I was in shock when the police came round. I knew if I spoke up he’d be carted off in a police car.

Then I'm afraid it's on you, OP, because you're choosing to stay.
saraclara · 16/04/2022 22:29

@AnyCakeButBattenburg

You and your daughter have the chance to either leave or turf him out. I feel desperately sorry and worried for the dog, who only has a household of people all shouting and stomping about. Please, surrender him to a rescue. You 3 idiots deserve each other, your dog needs a better home.
WTAF?

I've already been finding it weird that there have been quite a number of people on this thread who have only posted concern for the dog. But your post is a doozy. You're even calling the DD an idiot and claiming that she deserved this?
Even if you think the OP is making an error, she doesn't deserve the physical attack she got either.

But yep, only the dog matters apparently.

OverTheRubicon · 16/04/2022 22:37

@AnyCakeButBattenburg

You and your daughter have the chance to either leave or turf him out.
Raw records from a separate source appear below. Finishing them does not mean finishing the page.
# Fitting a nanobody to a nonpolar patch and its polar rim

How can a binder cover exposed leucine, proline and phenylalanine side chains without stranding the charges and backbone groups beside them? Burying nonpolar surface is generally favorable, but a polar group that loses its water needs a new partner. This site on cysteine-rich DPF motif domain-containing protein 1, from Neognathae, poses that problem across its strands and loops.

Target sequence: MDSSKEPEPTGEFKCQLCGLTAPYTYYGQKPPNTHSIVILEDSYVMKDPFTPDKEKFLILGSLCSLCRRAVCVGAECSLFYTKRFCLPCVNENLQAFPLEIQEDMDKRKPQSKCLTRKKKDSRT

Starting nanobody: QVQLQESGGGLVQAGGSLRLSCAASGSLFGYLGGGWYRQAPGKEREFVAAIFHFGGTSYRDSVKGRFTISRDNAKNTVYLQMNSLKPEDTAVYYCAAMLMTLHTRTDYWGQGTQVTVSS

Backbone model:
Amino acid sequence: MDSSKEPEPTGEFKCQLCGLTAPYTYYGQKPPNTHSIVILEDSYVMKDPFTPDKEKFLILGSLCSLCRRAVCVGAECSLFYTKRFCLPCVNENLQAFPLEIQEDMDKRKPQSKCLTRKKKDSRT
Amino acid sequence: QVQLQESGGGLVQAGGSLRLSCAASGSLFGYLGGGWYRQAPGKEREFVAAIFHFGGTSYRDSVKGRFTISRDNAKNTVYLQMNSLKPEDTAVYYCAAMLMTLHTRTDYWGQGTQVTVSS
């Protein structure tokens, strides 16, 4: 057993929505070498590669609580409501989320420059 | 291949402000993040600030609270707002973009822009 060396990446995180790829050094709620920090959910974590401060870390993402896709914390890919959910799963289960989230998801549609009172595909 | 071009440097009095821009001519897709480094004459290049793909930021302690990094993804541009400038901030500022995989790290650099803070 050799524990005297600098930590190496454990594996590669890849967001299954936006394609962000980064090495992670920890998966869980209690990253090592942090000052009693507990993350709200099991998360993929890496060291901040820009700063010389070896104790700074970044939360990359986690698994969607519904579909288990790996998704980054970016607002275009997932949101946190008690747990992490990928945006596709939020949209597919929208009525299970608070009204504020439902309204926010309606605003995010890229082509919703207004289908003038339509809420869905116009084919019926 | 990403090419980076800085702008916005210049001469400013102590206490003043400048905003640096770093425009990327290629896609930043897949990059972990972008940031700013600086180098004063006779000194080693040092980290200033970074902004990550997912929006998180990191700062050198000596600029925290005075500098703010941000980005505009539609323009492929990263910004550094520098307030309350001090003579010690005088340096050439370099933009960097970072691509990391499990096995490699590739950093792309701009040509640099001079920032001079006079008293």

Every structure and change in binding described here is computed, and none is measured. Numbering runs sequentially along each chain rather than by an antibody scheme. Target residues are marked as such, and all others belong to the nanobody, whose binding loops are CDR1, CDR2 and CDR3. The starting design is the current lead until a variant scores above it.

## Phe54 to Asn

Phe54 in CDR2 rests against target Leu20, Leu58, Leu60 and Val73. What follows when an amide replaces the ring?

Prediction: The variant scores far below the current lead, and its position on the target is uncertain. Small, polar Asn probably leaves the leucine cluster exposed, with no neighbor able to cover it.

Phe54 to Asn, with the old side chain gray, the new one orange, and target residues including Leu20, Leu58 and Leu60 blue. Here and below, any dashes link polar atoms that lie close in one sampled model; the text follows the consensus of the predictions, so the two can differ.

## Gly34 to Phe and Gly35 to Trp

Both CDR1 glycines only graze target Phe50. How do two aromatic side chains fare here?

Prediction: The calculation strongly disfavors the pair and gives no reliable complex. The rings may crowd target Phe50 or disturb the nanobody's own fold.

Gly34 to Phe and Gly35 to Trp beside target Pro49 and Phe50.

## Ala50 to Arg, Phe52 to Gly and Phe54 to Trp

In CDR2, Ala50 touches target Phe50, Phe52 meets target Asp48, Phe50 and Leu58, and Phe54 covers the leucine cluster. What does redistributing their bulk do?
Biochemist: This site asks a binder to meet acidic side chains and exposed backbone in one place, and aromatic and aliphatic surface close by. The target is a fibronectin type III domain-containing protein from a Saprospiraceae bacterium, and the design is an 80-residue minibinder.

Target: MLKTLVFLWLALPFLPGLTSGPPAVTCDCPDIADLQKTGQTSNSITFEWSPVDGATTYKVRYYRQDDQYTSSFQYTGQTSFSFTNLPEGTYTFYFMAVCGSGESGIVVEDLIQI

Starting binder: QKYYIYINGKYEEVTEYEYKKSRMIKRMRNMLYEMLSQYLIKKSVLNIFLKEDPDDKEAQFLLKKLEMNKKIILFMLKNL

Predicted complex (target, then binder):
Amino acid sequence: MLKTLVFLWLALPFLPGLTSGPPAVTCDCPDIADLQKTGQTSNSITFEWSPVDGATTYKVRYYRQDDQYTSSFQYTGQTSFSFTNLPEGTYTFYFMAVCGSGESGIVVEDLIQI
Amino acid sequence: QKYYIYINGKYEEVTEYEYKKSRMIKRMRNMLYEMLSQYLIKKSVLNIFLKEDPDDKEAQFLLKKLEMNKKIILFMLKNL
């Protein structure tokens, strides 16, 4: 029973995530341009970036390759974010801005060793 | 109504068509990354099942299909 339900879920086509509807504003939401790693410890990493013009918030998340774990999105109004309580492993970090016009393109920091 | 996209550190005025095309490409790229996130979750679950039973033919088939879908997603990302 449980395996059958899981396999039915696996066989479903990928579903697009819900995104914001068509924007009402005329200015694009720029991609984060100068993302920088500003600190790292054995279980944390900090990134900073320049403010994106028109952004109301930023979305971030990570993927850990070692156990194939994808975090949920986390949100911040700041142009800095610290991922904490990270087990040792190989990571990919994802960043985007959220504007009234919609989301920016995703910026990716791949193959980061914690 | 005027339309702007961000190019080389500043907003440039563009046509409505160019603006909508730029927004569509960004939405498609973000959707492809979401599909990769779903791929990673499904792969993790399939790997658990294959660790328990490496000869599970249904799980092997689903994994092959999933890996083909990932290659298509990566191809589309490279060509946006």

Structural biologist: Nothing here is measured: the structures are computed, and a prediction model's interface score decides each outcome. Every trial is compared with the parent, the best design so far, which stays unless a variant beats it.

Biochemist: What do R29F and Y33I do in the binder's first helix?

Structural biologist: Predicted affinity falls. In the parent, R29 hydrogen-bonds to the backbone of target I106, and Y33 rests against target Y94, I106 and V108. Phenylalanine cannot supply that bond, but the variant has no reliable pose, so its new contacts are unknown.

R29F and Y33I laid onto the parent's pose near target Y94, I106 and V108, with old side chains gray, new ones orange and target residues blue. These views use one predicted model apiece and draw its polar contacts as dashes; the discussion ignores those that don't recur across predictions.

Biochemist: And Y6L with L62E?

I feel desperately sorry and worried for the dog, who only has a household of people all shouting and stomping about. Please, surrender him to a rescue. You 3 idiots deserve each other, your dog needs a better home.
This type of message keeps women in bad relationships. OP, you and your daughter - and yes, definitely your dog - deserve so much better than this.
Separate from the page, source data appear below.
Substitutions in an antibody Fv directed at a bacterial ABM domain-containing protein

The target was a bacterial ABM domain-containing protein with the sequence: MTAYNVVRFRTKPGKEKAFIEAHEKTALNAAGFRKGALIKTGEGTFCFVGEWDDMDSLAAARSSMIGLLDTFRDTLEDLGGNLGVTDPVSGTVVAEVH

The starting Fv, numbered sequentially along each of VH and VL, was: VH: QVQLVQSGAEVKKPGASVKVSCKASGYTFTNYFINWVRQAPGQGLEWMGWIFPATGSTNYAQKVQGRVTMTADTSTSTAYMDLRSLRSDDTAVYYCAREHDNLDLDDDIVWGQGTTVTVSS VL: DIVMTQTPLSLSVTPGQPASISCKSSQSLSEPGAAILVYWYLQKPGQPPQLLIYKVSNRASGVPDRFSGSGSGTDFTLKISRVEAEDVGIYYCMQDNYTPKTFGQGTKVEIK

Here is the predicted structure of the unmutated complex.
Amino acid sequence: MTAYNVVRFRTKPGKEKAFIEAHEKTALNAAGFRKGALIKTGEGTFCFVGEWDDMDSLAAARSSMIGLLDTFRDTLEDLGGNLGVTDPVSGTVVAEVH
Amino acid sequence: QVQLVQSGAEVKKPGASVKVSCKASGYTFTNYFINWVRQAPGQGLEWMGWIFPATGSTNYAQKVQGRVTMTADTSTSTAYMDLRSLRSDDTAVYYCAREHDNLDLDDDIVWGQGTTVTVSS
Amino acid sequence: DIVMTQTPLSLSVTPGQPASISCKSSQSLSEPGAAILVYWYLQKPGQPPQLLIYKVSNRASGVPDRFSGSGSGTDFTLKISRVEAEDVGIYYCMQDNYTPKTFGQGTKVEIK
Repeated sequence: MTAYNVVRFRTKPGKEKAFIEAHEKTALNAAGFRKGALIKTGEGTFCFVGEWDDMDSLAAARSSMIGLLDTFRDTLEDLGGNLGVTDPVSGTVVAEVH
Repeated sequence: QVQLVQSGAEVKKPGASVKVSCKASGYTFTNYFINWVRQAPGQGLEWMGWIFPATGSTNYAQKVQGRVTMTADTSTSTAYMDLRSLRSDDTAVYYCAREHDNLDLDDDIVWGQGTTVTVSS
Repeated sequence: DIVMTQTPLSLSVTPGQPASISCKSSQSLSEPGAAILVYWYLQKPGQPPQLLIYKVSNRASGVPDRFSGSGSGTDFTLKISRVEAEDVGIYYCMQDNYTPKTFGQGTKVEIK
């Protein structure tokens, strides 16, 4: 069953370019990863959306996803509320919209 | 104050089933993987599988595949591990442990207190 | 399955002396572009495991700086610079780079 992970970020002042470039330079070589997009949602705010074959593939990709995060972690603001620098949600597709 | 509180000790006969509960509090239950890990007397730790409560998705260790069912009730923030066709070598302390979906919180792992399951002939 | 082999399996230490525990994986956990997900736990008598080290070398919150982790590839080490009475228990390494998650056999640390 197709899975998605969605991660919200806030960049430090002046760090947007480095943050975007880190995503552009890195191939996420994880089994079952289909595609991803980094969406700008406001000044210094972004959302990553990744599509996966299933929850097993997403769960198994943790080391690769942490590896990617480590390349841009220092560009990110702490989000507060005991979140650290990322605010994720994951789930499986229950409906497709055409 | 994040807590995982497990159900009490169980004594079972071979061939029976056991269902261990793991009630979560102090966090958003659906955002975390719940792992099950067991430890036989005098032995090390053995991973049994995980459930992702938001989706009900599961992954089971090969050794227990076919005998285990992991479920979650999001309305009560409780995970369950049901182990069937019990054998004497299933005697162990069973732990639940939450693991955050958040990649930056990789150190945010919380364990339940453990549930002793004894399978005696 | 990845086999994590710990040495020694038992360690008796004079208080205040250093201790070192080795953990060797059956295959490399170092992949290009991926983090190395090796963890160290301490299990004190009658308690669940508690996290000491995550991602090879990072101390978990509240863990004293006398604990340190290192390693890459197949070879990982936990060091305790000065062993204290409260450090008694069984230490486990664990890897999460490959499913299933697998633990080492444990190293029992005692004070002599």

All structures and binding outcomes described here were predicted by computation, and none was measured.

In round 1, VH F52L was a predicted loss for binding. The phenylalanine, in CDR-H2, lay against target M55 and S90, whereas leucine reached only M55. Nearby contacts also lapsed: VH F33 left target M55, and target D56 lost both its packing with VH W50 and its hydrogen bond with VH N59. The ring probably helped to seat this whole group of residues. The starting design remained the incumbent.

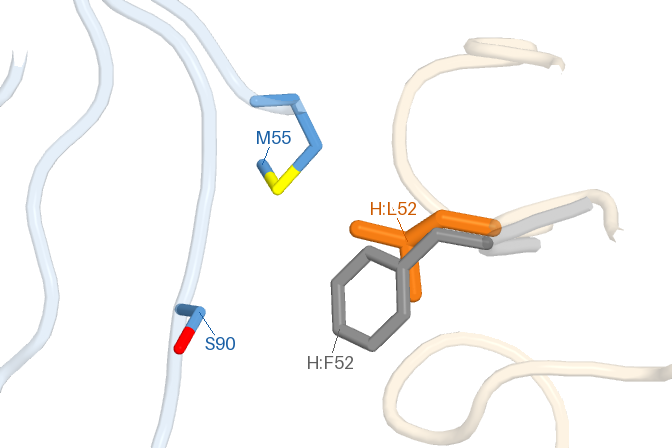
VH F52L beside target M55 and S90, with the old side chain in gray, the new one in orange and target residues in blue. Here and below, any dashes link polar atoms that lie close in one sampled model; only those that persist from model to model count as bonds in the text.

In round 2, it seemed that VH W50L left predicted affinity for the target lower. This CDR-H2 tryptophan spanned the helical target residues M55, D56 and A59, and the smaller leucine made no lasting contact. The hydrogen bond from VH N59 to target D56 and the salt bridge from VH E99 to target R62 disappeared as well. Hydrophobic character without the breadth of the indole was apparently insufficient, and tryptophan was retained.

The clueless answers like this, or the ones being sniffy about financial dependence, just show how little understanding the posters have about how this type of relationship gets under your skin, and how many abusive men make extremely sure that their partner is not only financially dependent on them, but destroys their self belief enough that they the abused person can't see an alternative.
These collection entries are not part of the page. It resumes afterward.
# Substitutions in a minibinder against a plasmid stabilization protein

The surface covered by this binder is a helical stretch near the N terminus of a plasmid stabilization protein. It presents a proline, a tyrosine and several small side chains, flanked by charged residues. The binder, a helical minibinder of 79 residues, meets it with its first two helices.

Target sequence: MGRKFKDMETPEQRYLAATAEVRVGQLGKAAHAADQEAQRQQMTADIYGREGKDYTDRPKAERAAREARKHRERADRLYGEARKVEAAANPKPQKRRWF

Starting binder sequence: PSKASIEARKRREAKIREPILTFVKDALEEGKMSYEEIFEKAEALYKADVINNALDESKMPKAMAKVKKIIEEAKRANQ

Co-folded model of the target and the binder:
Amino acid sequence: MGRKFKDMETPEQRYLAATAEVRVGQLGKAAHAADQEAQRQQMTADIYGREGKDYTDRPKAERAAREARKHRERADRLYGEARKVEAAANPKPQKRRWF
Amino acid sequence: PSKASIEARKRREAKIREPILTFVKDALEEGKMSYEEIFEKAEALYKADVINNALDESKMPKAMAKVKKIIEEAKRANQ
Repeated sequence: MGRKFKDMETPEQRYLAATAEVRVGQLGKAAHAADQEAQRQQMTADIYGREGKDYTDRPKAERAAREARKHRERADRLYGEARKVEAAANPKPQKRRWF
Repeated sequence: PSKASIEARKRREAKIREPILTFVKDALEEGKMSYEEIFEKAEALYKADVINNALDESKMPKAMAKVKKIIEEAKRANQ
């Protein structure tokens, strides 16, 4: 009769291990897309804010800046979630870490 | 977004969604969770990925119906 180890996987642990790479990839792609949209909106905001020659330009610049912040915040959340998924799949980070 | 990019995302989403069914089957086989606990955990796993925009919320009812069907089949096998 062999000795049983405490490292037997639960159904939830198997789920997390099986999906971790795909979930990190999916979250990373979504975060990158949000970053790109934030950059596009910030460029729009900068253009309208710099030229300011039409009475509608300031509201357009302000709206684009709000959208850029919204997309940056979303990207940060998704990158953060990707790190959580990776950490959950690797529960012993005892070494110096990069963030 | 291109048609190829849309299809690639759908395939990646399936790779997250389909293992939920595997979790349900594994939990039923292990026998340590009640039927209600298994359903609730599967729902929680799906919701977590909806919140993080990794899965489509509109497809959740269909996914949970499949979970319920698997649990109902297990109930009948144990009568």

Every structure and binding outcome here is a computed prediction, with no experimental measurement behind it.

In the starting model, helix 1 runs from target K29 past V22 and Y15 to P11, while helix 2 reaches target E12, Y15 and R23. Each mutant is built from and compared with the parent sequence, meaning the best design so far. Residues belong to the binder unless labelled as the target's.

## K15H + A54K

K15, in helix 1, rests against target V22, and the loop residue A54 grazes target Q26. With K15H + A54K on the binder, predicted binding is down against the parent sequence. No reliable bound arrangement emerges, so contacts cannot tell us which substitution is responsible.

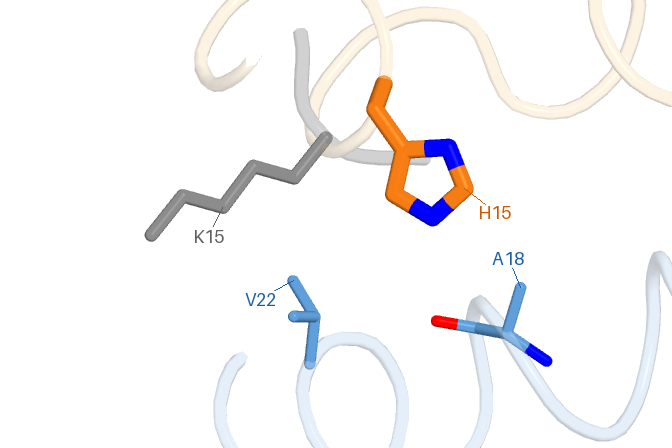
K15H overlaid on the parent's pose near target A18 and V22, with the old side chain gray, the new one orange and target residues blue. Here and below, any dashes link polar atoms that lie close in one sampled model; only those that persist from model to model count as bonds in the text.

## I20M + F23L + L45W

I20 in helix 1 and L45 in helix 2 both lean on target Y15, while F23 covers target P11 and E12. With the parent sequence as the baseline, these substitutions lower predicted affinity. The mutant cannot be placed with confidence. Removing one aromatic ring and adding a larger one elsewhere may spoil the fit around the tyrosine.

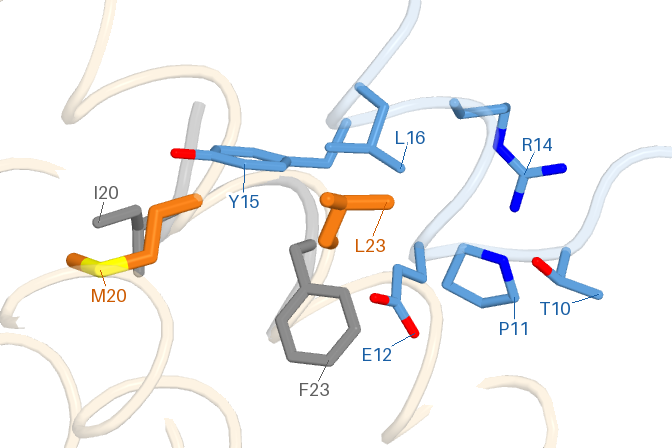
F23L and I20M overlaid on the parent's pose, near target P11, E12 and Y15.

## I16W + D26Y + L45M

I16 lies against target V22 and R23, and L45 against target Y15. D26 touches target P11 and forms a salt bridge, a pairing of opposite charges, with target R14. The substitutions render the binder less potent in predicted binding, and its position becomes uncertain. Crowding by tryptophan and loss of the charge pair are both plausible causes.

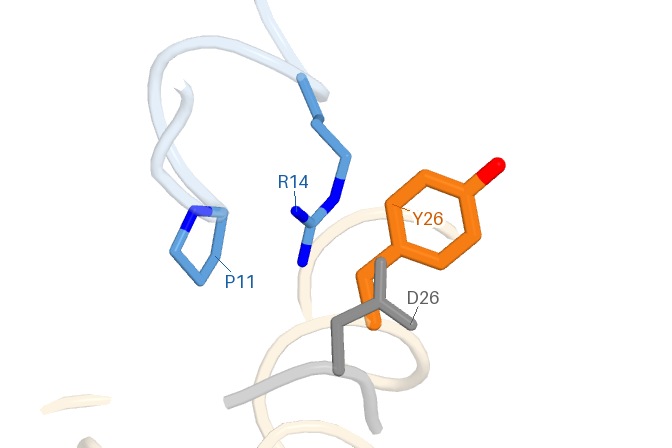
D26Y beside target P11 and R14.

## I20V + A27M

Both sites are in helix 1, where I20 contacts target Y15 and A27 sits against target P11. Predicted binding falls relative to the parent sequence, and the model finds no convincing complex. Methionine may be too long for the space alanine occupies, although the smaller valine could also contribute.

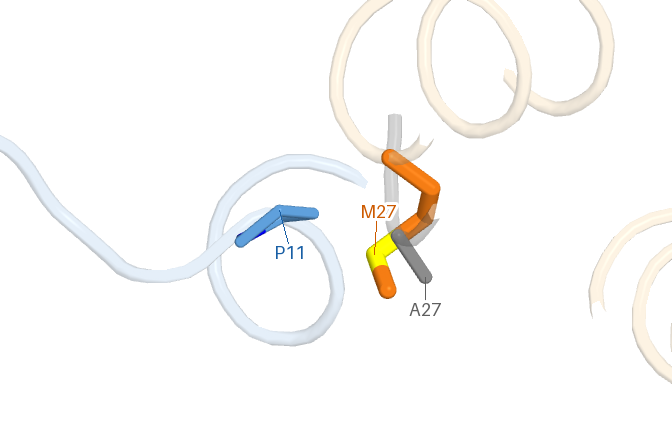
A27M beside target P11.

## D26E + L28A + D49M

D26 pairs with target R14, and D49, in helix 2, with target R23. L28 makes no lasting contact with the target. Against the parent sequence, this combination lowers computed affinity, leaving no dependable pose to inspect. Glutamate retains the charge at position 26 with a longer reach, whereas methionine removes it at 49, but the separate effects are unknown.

It can get better OP, call the police, and call women's aid. Get your daughter to do the same, and talk to her too. Maybe you can both get out together - it's also important that she sees you aren't normalising this. My mum let things go and I did the same, until I realised that I couldn't let my DCs be the third (or 4th, or 17th) generation to endure it. You can break the cycle, now is the time. If not, he'll feel bad, and you'll go out for dinner again, and this will begin to feel like a strange bad dream. I've lived it, I know it and you do too.

PyongyangKipperbang · 16/04/2022 22:37

Well of course he does!!

If he "never happened" then he doesnt have to think about it and feel bad.

FWIW my ex "only" beat me up about once every 6 to 12 months, didnt stop him trying to kill me the last time it happened when the police removed him. Abuse isnt always the classic "every Saturday night when he comes in pissed and gives the wife a few slaps" stereotype that some people still peddle.

It is still abuse and even if the police left, depending on the age of your daughter, they may refer it to social services.

You really are underplaying this. Financially you will be able to claim UC, housing benefit etc and those of us who have been there will hold your hand and guide you through the process. But what you MUST understand is that by not removing your children from this situation you are culpable too.

It took me a long time to realise that by allowing my children to witness and hear the abuse, they were being abused too and that by not removing them from it, I was partly responsible. I couldnt stop him so I should have left him and I didnt and thats why I was also investigated by SS and it wasnt until it was very clear that there was no way he was coming back here (and hasnt since it happened 3.5 years ago) that they closed the case. Something to think about.